Albi has been a site of human settlement since as early as the Bronze Age. And in the first century BC, it became a part of Roman Gaul.
Fast forward several centuries to the Middle Ages. Albi was the site of the 13th-century Cathar heresy, a reactionary crusade, and the subsequent construction of two fortified Catholic monuments: the cathédrale Saint-Cécile and the adjacent Palais de la Berbie, the bishop’s palace.
From the Renaissance up through the 17th century, Albi, Toulouse and Carcassone sat at the vertices of a triangle in southwestern France that grew fat on blue gold or pastel, a local plant whose dried leaves were the western world’s premier source of blue dye before the indigo boom.
In the 18th century it was the home of Jean-François de Galaup, comte de Laperouse, a reputed explorer and officer of the French Navy. And roughly one hundred years later, the house next to his would be the birthplace of Henri de Toulouse-Lautrec.

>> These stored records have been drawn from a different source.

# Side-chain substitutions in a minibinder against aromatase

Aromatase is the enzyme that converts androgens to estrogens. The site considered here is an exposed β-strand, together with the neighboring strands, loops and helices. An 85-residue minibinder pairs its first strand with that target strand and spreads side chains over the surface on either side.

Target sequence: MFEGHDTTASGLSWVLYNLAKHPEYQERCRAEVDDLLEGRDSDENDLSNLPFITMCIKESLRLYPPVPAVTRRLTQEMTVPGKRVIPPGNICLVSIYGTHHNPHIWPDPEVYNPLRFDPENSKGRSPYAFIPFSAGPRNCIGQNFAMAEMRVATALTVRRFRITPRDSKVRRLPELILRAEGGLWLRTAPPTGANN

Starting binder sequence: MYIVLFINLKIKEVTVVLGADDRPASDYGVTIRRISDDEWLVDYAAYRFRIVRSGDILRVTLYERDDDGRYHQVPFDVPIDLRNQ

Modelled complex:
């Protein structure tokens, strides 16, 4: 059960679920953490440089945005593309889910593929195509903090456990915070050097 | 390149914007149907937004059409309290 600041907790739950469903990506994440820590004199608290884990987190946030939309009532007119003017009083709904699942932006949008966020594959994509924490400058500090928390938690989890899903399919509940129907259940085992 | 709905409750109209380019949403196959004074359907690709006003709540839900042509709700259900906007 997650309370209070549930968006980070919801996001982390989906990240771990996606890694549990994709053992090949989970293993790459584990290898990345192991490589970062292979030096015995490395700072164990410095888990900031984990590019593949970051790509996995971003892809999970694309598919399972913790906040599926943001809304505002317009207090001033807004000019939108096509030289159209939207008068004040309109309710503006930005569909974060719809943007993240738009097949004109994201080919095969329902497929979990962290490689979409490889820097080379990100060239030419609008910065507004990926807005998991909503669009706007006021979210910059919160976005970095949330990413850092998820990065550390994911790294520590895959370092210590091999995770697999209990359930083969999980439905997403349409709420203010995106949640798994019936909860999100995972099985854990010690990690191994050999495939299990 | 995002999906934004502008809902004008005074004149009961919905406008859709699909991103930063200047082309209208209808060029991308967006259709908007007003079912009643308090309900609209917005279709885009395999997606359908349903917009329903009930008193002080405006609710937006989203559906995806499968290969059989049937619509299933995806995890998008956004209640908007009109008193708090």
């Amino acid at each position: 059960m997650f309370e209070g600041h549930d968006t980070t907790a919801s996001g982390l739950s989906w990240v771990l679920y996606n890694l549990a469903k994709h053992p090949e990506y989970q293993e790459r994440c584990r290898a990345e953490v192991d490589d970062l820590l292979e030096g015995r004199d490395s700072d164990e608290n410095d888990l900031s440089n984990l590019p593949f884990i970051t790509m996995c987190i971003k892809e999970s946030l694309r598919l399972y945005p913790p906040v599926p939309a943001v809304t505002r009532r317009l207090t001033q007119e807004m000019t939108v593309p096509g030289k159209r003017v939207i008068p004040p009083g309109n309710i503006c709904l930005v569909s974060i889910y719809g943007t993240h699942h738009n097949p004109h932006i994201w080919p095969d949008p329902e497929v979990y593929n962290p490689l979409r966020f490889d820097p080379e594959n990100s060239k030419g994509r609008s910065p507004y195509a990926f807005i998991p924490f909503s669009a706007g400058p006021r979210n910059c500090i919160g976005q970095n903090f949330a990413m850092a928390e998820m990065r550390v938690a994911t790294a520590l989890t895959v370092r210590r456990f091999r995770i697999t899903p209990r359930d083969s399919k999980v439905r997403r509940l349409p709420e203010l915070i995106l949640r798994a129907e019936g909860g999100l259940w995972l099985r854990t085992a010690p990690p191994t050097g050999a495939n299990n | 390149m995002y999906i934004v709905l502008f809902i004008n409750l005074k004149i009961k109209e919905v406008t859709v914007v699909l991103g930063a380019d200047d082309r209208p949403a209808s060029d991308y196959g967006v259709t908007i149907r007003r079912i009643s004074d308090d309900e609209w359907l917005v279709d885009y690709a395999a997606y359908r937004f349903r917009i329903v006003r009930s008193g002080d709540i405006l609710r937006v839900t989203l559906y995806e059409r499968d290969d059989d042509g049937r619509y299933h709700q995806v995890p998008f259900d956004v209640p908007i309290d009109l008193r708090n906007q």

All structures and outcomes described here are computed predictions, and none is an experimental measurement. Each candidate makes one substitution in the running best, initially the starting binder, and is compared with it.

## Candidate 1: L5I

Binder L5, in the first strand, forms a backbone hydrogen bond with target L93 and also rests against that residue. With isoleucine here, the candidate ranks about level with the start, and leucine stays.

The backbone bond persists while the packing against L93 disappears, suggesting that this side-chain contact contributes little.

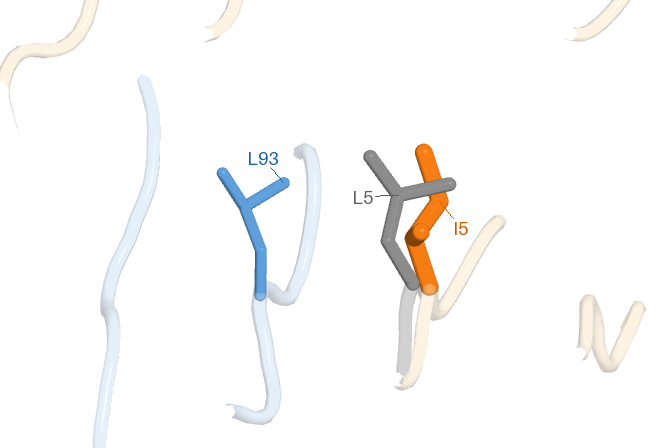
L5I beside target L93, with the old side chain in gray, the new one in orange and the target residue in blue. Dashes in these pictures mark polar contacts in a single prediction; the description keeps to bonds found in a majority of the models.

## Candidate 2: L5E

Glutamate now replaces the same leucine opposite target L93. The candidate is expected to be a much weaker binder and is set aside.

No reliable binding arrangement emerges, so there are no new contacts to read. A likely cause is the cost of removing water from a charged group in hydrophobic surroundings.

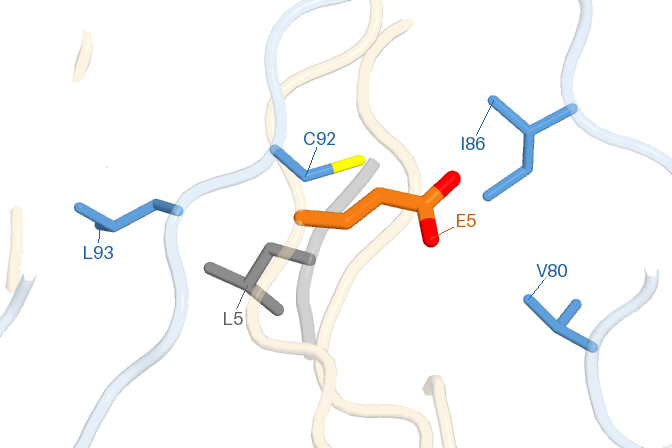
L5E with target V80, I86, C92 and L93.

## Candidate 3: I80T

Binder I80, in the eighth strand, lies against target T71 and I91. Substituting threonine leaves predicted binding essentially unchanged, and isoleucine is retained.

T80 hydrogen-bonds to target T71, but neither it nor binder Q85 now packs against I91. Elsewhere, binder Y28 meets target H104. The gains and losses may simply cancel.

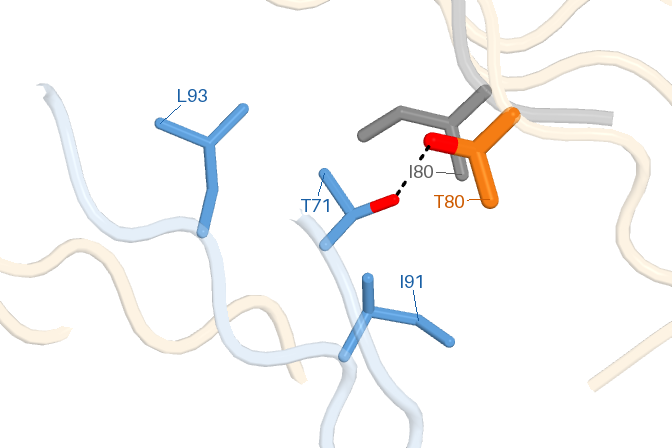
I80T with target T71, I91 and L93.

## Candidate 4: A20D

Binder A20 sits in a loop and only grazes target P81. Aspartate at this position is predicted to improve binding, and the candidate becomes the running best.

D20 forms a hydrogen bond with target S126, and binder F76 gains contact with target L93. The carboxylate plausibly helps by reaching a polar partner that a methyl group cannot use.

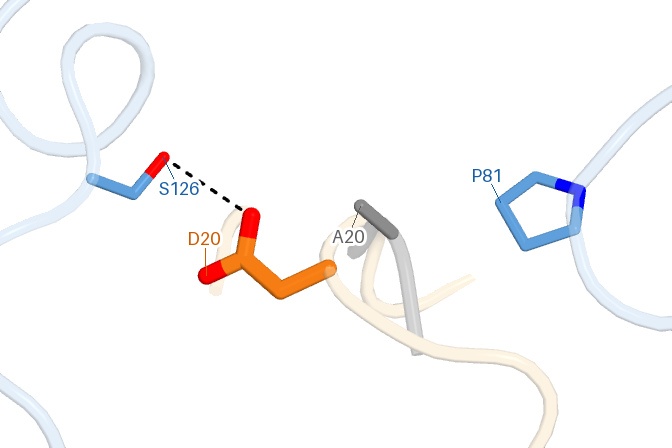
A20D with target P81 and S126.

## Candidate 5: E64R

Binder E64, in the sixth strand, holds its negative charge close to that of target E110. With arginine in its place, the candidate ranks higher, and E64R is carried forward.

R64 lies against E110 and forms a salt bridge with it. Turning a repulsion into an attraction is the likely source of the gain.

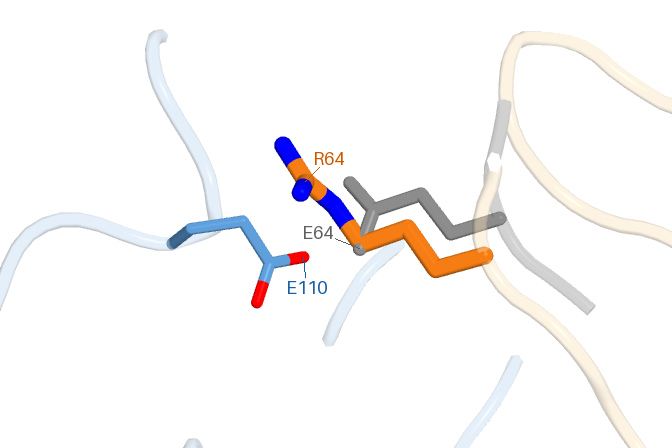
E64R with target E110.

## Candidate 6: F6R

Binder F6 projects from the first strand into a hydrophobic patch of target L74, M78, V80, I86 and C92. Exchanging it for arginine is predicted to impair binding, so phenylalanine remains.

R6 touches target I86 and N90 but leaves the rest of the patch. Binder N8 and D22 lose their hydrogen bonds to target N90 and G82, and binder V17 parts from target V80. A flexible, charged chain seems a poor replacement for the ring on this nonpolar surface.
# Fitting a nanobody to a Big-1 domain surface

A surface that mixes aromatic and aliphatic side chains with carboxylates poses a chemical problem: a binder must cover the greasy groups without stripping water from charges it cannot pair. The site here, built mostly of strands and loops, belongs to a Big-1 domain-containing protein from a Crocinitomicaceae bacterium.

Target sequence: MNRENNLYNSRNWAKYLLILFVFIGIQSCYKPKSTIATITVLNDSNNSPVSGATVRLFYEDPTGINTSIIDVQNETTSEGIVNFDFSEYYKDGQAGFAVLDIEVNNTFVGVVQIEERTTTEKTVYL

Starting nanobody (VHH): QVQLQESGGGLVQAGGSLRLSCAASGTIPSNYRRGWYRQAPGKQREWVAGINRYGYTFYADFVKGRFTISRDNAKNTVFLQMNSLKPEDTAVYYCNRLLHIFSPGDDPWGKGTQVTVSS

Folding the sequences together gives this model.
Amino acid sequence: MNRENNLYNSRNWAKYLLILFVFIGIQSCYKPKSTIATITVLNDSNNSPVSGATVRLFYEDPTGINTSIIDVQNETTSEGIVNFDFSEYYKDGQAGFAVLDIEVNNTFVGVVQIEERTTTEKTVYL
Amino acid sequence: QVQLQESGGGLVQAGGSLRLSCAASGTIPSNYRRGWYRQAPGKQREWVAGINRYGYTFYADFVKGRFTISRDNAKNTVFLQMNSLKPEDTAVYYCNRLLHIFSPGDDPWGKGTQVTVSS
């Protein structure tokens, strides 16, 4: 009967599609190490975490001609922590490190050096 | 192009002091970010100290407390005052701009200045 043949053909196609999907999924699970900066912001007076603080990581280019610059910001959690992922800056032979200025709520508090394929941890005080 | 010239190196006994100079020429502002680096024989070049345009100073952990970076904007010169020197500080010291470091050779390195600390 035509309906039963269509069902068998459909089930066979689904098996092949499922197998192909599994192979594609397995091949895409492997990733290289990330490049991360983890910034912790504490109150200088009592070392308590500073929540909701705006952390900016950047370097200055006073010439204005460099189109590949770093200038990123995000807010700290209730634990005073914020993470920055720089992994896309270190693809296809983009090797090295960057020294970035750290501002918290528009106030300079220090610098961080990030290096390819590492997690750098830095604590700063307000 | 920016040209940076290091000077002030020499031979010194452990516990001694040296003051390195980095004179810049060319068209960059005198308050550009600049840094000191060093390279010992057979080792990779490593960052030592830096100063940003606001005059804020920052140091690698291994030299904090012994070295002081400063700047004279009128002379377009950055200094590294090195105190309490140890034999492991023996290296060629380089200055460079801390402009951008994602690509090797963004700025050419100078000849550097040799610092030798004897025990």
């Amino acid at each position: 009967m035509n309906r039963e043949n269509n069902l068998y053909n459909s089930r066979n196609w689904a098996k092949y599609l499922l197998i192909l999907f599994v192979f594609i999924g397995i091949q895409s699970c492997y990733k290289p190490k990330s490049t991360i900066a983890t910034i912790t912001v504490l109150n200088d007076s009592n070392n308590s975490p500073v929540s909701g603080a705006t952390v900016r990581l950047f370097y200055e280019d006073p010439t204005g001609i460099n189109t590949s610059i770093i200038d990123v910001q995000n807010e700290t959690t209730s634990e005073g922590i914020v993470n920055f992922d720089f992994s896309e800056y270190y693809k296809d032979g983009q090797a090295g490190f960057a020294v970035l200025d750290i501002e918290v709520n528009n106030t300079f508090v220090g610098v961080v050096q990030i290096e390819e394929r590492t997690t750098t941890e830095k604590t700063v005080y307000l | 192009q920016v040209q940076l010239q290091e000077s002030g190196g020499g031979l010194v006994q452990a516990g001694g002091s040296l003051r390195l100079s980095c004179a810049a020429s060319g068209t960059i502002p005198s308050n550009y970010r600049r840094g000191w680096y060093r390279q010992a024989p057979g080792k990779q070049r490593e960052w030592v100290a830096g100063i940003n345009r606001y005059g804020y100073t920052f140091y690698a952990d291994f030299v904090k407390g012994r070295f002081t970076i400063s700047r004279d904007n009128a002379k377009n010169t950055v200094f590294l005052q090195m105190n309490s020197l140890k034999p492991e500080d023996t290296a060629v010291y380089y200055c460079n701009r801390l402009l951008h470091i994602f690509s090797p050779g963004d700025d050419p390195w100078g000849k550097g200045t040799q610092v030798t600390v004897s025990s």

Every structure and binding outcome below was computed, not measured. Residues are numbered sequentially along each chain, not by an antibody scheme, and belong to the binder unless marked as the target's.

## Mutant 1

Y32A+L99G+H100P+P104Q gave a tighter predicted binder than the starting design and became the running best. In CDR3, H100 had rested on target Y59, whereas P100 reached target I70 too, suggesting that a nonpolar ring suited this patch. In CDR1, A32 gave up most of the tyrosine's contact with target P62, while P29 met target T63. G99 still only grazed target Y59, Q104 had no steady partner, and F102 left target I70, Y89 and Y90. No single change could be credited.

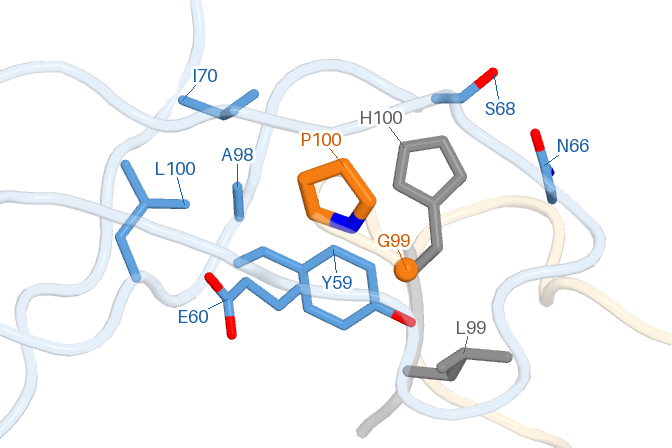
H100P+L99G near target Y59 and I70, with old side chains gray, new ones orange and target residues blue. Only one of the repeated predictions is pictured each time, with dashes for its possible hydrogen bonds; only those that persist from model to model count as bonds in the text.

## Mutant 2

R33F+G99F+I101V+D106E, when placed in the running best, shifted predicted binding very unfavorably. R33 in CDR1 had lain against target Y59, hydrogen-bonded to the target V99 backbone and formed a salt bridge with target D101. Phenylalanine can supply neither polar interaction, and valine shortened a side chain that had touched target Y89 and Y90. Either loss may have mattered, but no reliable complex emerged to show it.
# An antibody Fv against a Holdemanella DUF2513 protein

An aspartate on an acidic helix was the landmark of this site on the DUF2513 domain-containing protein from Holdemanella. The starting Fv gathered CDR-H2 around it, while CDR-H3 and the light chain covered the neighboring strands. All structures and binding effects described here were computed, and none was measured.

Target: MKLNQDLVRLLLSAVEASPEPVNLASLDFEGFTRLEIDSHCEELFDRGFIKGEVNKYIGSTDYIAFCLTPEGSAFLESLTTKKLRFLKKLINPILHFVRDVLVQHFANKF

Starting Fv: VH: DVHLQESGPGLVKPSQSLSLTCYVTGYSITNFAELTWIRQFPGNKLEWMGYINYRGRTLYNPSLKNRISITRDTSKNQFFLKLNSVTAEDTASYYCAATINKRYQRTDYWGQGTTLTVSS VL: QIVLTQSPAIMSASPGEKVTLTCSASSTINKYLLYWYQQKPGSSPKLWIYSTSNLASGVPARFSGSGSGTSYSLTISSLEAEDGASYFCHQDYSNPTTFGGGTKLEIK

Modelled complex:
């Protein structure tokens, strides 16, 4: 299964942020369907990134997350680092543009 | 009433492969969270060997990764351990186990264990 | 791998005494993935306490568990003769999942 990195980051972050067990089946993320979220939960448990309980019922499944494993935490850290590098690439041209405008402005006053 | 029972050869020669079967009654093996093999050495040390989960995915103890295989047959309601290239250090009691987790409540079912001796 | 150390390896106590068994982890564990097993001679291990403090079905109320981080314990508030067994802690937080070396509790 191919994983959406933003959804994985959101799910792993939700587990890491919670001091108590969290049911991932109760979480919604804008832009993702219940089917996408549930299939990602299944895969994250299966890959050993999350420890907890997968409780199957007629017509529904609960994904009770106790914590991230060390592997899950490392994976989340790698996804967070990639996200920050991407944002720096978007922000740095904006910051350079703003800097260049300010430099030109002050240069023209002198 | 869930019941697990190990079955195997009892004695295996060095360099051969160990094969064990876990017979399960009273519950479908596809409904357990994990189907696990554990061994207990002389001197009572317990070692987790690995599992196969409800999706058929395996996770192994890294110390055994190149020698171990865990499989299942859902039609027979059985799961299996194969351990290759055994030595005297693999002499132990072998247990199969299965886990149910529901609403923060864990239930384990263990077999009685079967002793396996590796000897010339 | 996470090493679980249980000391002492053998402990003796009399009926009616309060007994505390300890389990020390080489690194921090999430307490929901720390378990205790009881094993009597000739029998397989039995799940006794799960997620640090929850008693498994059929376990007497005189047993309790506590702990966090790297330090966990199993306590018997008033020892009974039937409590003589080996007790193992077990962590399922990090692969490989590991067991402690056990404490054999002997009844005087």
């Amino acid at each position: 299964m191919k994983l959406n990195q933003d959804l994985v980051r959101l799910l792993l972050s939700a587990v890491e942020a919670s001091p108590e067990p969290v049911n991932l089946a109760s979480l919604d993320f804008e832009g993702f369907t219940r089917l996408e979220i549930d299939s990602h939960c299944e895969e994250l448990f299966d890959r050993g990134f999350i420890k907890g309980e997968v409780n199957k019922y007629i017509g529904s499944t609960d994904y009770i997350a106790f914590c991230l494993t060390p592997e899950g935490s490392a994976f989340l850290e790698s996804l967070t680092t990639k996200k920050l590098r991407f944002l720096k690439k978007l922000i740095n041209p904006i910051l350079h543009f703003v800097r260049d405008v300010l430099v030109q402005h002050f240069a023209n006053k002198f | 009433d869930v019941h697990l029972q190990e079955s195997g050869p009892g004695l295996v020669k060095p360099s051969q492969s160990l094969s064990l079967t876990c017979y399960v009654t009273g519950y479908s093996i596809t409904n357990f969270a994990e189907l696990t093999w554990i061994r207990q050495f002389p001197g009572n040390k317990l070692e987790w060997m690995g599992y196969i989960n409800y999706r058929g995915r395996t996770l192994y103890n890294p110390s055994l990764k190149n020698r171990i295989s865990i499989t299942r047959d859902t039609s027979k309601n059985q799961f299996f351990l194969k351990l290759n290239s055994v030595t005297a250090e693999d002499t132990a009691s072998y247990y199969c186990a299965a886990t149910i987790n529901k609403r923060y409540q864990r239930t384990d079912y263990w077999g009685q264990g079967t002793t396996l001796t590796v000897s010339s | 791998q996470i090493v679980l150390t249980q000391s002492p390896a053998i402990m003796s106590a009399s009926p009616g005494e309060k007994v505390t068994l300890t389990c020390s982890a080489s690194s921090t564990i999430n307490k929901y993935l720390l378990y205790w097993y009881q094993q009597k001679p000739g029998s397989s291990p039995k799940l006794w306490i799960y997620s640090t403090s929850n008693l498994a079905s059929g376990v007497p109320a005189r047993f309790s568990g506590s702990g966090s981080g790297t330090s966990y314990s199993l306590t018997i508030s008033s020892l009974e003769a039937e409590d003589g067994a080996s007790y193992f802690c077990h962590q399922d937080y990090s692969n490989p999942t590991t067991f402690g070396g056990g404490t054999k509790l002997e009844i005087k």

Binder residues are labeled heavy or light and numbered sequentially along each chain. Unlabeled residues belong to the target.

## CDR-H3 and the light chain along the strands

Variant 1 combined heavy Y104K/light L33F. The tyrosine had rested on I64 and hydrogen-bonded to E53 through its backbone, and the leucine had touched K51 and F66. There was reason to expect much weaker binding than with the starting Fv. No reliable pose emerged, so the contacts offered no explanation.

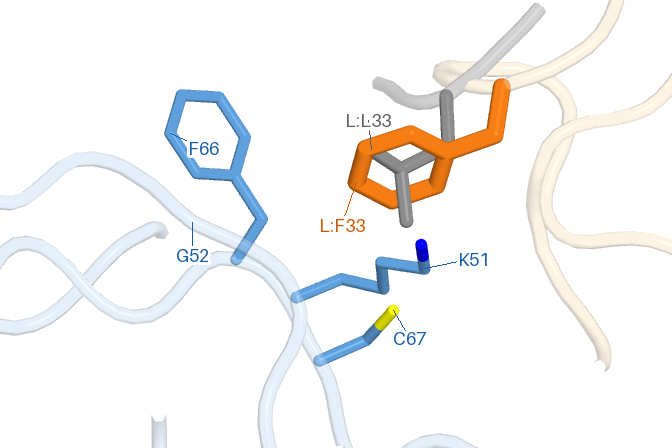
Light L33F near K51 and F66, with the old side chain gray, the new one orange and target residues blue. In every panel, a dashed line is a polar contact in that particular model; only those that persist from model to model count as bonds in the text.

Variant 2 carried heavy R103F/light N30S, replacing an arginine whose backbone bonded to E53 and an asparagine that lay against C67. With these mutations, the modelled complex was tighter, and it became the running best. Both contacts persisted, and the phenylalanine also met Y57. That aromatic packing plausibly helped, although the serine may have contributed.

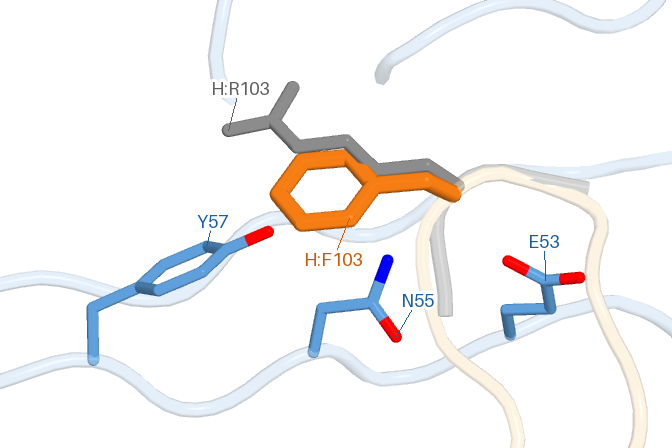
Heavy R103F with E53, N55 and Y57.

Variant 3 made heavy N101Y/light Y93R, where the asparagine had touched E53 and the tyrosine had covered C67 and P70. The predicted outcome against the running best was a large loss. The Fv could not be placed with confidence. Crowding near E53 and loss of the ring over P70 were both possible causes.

In 2010 the episcopal city was named a UNESCO World Heritage Site. Since then, Albi’s tourism department has taken full advantage of that status. Its website is fabulous. And on the ground you’ll find informative brochures and touristic maps organized around three separate, color-coded walking tours, the numbered points corresponding with multi-lingual signs that appear around every twisting corner.
Today, Albi’s history lives and breathes–an integral part of the modern city.
Electrical wires and satellite antennae connect renovated medieval homes to the high-speed network of the 21st century.
Cars zoom across the Tarn on the 11th-century Pont Vieux, and mobylettes lean parked against ancient facades.
On sunny days, locals snack amongst the columns of the 12th-century cloître de Saint-Salvi and sit chatting on the steps of the cathedral under flamboyant gothic arches.
In the restored Palais de la Berbie the Musée Toulouse-Lautrec displays the painter’s fin de siècle masterpieces in vaulted rooms joined by worn spiral staircases and echoing halls tiled with the original painted terra cotta.
City hall is housed in a pastel merchant’s mansion.
And nestled at the intersection of two of the city’s oldest streets is the restored Maison du Vieil Alby. Inside you’ll find a piece of living history, Lucienne, the museum’s 90-year-old curator who will tell you all about pastel and Toulouse-Lautrec’s childhood before engaging you in a discussion about the failings of the U.S health care system and then gossiping about the British royal family.
Albi is a shining example of what I love most about France. Old buildings are renovated and converted to government offices, shops and private homes rather than torn down to be replaced by something sterile and contemporary.
Tradition and history are visible, tangible, audible parts of daily life. A living organ, the past becomes complicit in and inseparable from the present–not just something reserved for museums and history books.